Problem requirements:
The word to look for is "chains". Report every line of the entries below that has it.

Saved entries:
Segment Open

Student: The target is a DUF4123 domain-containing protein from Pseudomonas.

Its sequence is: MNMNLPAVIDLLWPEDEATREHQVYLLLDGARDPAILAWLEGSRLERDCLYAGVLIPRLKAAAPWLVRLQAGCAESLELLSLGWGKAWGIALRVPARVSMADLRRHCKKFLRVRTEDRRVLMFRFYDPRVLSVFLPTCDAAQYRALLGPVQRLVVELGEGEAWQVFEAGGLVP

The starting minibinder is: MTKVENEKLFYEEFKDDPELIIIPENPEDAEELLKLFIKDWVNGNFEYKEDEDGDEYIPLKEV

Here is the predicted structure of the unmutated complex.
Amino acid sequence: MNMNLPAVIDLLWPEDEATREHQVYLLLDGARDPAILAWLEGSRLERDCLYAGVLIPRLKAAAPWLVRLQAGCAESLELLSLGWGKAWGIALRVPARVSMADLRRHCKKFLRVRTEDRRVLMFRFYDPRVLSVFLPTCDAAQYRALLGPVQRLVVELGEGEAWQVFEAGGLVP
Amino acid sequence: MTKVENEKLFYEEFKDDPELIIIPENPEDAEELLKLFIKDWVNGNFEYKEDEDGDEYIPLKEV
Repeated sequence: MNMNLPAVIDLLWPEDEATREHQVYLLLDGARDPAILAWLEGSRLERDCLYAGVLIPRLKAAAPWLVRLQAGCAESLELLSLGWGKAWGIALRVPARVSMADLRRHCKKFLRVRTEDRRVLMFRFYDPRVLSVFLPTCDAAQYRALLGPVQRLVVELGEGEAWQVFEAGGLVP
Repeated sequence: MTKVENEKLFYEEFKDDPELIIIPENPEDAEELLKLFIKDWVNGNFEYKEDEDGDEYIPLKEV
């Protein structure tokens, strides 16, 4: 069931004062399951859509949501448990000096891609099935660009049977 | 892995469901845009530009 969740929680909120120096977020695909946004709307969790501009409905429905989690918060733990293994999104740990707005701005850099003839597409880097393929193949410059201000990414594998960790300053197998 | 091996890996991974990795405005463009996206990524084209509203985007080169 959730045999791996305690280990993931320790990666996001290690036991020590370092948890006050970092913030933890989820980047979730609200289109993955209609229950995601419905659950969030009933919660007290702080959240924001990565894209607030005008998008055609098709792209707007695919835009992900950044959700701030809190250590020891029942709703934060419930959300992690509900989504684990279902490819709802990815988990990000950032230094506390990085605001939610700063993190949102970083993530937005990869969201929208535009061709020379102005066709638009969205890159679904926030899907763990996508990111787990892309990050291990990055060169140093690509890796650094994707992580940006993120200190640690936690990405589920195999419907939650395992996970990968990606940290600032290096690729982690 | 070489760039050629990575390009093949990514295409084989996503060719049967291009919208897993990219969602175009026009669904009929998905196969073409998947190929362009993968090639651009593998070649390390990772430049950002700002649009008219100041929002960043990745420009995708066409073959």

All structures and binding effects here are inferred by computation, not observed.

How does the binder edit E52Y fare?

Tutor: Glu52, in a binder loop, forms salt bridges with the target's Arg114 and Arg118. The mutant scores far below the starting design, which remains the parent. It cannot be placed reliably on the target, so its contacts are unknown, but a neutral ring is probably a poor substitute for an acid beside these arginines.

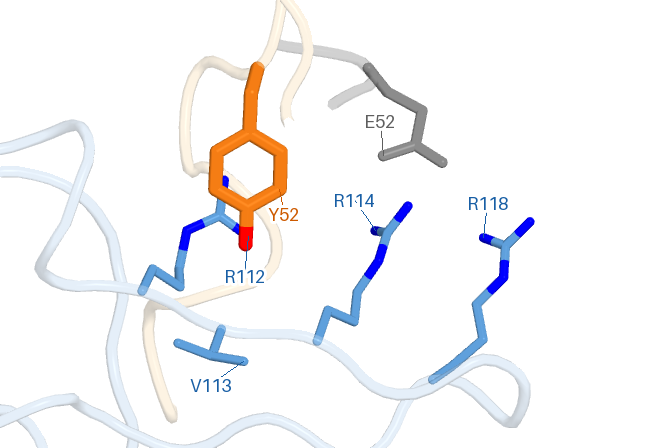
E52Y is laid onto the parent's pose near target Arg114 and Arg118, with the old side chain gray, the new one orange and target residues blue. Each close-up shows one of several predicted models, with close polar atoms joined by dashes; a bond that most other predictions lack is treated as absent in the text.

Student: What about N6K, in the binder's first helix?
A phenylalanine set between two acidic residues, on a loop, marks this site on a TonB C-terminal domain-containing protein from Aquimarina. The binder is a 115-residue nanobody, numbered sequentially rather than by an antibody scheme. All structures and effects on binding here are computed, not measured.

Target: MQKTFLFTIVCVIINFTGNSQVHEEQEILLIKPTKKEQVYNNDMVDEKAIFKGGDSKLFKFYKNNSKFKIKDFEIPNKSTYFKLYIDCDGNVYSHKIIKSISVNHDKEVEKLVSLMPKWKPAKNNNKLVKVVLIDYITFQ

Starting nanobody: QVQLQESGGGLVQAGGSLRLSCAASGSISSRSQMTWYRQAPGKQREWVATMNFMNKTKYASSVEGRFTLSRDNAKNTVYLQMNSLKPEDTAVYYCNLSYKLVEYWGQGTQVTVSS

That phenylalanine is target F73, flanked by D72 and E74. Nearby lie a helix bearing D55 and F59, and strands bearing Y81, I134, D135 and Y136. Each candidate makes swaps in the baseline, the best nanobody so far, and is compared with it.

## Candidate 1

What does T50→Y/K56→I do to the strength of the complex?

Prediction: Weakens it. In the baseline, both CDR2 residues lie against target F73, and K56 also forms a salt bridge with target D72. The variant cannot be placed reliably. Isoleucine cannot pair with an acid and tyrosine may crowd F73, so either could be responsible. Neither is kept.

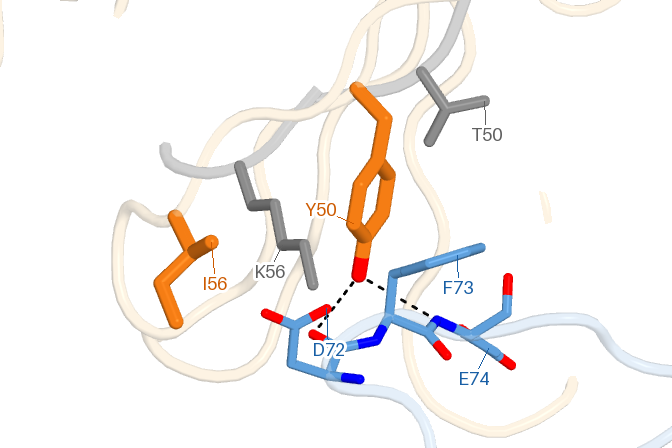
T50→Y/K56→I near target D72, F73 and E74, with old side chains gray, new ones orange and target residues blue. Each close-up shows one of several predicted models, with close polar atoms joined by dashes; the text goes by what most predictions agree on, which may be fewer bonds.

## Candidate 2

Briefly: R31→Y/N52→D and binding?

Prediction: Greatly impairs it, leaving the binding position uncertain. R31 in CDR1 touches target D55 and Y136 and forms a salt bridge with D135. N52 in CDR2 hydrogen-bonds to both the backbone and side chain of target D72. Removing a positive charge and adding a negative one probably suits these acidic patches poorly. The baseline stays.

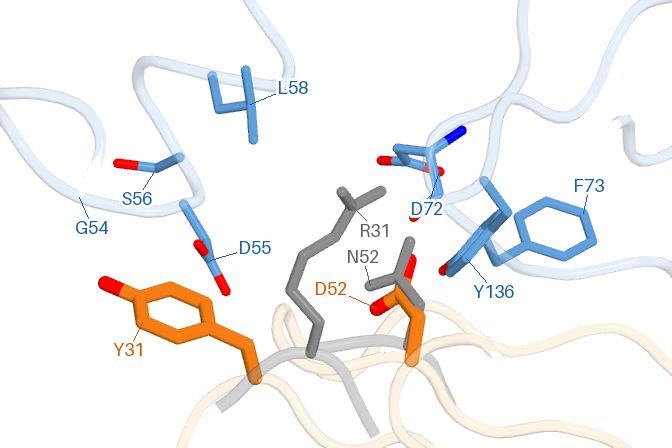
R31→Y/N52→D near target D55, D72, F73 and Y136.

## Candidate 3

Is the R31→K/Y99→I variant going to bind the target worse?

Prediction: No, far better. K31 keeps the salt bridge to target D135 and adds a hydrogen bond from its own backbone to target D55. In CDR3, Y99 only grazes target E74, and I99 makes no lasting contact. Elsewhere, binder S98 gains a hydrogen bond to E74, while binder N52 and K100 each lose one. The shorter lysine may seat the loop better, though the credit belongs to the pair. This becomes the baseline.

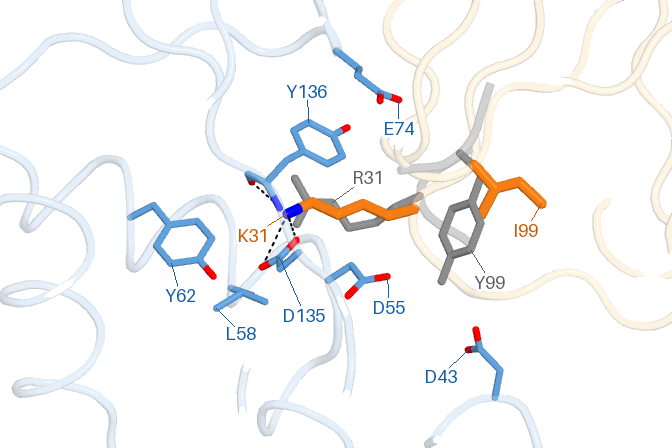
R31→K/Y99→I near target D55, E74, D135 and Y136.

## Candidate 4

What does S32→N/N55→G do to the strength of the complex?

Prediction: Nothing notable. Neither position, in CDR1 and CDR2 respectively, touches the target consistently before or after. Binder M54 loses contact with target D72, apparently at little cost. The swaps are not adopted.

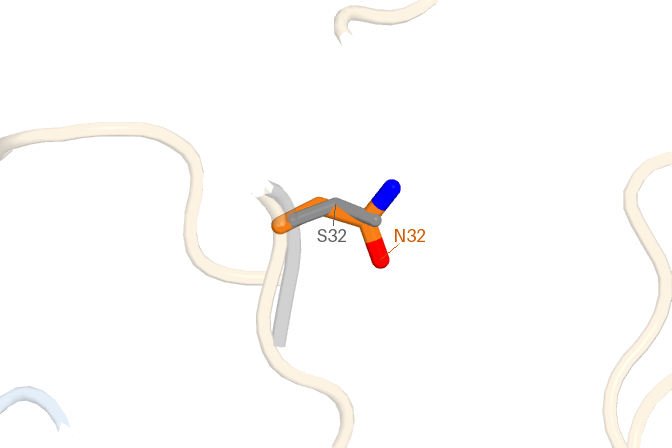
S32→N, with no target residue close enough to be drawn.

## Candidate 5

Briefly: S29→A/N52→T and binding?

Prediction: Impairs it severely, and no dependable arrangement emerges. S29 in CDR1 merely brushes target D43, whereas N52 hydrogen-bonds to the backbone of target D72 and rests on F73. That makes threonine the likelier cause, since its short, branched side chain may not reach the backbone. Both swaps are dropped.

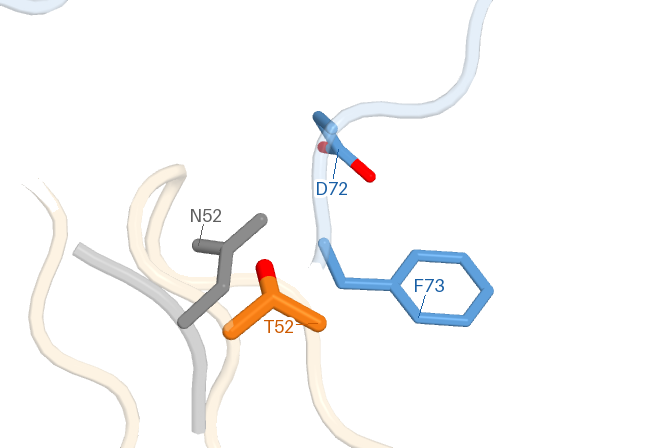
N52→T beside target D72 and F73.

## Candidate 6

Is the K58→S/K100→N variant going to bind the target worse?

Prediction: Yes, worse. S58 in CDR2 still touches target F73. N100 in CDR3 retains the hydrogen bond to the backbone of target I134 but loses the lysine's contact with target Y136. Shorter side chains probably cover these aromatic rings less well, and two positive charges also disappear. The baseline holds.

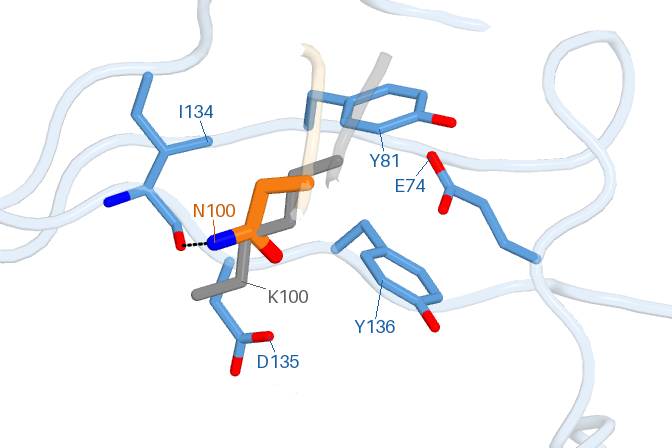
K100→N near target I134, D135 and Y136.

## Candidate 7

Segment Closed

Answer below:
T50→Y/K56→I near target D72, F73 and E74, with old side chains gray, new ones orange and target residues blue. Each close-up shows one of several predicted models, with close polar atoms joined by dashes; the text goes by what most predictions agree on, which may be fewer bonds.
Prediction: Yes, worse. S58 in CDR2 still touches target F73. N100 in CDR3 retains the hydrogen bond to the backbone of target I134 but loses the lysine's contact with target Y136. Shorter side chains probably cover these aromatic rings less well, and two positive charges also disappear. The baseline holds.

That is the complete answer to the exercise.